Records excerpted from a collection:

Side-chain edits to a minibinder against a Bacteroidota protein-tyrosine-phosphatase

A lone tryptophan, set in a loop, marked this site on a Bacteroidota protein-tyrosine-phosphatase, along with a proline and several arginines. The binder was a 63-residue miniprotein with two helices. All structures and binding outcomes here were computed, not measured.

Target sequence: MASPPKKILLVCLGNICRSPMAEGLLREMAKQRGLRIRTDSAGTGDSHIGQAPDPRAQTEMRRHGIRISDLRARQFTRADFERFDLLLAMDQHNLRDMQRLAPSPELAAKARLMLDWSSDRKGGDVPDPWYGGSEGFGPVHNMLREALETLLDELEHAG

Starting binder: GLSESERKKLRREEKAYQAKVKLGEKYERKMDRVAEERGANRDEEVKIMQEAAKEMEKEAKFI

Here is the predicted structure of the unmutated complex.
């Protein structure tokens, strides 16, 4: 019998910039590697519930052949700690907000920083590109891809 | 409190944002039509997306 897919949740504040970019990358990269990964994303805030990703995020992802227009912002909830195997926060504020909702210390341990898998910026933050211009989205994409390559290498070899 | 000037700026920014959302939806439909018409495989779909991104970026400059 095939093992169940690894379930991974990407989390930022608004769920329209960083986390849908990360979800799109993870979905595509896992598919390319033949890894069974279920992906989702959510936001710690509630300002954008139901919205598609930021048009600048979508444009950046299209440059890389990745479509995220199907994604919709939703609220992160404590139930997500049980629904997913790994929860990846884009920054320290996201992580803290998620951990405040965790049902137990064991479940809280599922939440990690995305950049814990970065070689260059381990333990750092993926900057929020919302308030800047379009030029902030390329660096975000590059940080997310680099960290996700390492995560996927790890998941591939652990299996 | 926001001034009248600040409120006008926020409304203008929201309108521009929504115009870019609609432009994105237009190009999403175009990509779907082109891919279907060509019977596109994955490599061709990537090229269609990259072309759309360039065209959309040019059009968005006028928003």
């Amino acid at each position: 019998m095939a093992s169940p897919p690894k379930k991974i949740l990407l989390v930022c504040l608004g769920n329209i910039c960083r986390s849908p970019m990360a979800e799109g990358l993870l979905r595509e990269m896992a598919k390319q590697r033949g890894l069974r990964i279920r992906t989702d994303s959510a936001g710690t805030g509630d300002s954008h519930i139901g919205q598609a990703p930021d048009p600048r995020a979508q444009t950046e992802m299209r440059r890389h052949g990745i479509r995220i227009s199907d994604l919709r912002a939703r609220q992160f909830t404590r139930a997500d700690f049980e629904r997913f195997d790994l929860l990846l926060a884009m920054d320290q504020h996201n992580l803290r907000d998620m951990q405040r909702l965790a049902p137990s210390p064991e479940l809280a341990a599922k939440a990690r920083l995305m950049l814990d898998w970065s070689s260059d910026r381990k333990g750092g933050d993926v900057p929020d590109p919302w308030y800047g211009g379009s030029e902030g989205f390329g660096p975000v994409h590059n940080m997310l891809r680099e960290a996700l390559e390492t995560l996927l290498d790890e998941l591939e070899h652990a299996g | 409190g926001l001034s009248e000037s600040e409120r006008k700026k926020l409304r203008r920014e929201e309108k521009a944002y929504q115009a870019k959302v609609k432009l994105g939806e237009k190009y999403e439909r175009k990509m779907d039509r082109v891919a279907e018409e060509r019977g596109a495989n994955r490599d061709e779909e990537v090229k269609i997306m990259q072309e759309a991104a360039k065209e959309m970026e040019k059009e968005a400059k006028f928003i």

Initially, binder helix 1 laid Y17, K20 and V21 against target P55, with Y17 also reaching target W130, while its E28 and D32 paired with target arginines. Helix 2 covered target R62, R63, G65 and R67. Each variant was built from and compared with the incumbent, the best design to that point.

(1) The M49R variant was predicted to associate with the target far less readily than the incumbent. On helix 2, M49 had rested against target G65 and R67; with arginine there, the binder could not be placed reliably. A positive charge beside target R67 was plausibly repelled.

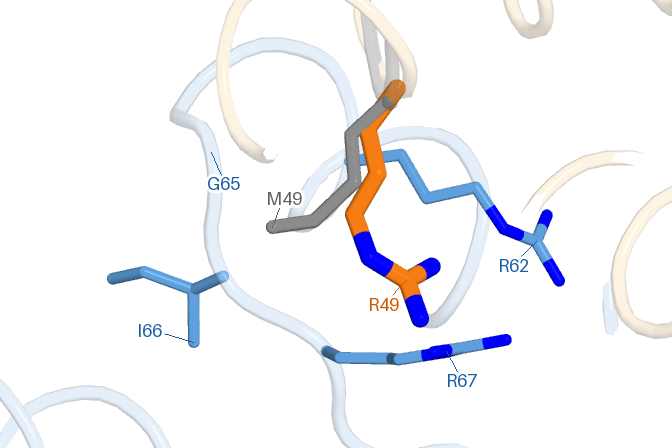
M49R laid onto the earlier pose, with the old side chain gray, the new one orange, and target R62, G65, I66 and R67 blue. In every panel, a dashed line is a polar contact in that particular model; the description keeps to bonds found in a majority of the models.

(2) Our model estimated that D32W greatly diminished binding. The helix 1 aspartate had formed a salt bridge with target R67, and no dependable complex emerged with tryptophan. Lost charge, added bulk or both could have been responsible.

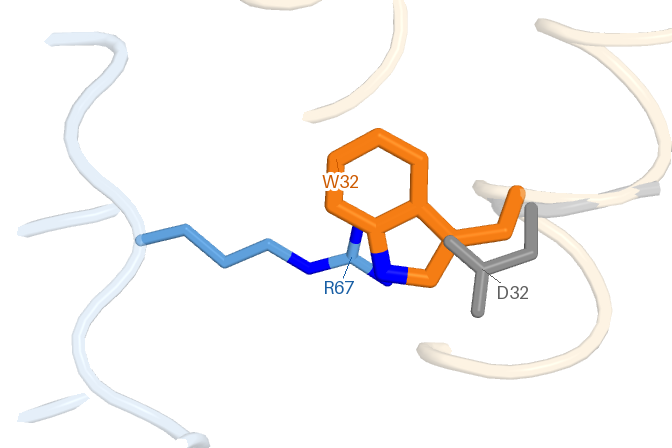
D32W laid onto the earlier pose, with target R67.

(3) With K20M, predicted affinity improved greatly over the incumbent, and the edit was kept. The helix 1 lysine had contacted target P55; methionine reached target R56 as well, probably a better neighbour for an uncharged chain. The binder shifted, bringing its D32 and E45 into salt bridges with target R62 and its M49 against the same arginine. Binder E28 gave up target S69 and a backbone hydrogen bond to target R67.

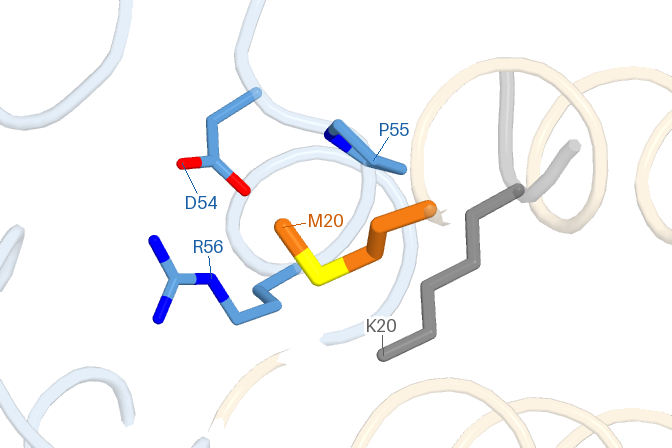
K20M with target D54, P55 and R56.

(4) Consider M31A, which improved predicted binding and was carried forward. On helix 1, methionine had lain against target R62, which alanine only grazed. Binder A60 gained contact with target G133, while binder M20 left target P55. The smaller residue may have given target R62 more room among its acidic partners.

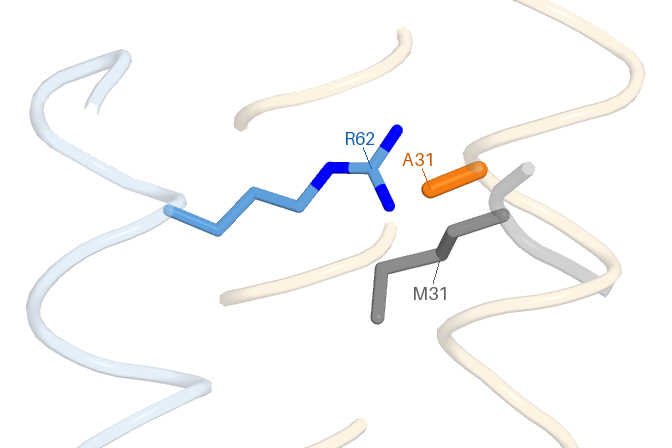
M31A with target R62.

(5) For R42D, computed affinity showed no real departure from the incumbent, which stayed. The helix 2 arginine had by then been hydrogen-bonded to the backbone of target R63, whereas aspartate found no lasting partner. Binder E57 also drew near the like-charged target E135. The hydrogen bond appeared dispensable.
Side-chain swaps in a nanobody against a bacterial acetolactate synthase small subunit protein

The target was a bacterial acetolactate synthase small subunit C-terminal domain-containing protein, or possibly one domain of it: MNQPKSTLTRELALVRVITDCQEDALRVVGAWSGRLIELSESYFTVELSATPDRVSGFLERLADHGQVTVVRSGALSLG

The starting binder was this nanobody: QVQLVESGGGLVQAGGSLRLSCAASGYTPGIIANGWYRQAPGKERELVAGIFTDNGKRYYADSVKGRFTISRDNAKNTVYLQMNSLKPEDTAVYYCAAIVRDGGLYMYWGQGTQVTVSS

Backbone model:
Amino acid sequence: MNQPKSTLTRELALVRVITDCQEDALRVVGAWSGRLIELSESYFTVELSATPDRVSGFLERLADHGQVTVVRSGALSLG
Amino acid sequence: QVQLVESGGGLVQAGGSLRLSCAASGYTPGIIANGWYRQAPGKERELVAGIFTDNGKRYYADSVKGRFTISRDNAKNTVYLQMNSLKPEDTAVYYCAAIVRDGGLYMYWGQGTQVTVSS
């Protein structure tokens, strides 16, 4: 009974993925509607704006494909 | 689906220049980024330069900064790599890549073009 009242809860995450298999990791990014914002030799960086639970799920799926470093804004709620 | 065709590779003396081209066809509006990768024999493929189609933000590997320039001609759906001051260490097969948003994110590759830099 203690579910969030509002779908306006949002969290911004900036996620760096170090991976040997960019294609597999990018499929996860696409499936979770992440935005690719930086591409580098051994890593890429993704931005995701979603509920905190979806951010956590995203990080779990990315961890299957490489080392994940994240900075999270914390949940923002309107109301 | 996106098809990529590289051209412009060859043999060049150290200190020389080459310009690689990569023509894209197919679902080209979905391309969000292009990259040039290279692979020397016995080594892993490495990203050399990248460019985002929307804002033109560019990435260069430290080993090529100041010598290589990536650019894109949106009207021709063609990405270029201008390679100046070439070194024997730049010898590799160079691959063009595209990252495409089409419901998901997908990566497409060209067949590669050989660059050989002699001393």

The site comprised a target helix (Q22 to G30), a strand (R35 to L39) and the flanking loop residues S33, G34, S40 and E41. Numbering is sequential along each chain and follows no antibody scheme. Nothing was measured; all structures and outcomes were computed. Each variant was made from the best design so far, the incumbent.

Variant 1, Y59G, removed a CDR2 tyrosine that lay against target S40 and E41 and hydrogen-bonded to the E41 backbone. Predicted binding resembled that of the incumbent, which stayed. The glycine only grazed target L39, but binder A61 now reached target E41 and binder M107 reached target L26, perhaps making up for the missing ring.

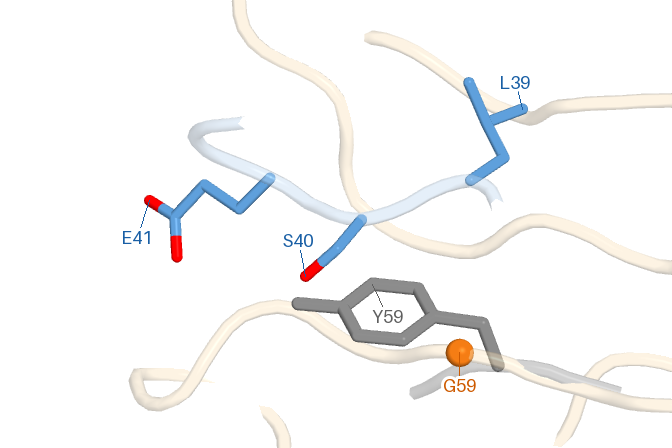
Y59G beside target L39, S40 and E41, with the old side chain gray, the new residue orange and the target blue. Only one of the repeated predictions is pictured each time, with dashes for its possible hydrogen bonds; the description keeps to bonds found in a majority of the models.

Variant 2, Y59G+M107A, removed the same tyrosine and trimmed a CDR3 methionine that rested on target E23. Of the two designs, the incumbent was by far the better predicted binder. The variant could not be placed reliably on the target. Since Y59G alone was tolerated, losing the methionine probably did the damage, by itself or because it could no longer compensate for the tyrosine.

> [Task details] If a line in the records above contains the string "been", copy that line out.

> [Answer for the task]
(2) Our model estimated that D32W greatly diminished binding. The helix 1 aspartate had formed a salt bridge with target R67, and no dependable complex emerged with tryptophan. Lost charge, added bulk or both could have been responsible.
(5) For R42D, computed affinity showed no real departure from the incumbent, which stayed. The helix 2 arginine had by then been hydrogen-bonded to the backbone of target R63, whereas aspartate found no lasting partner. Binder E57 also drew near the like-charged target E135. The hydrogen bond appeared dispensable.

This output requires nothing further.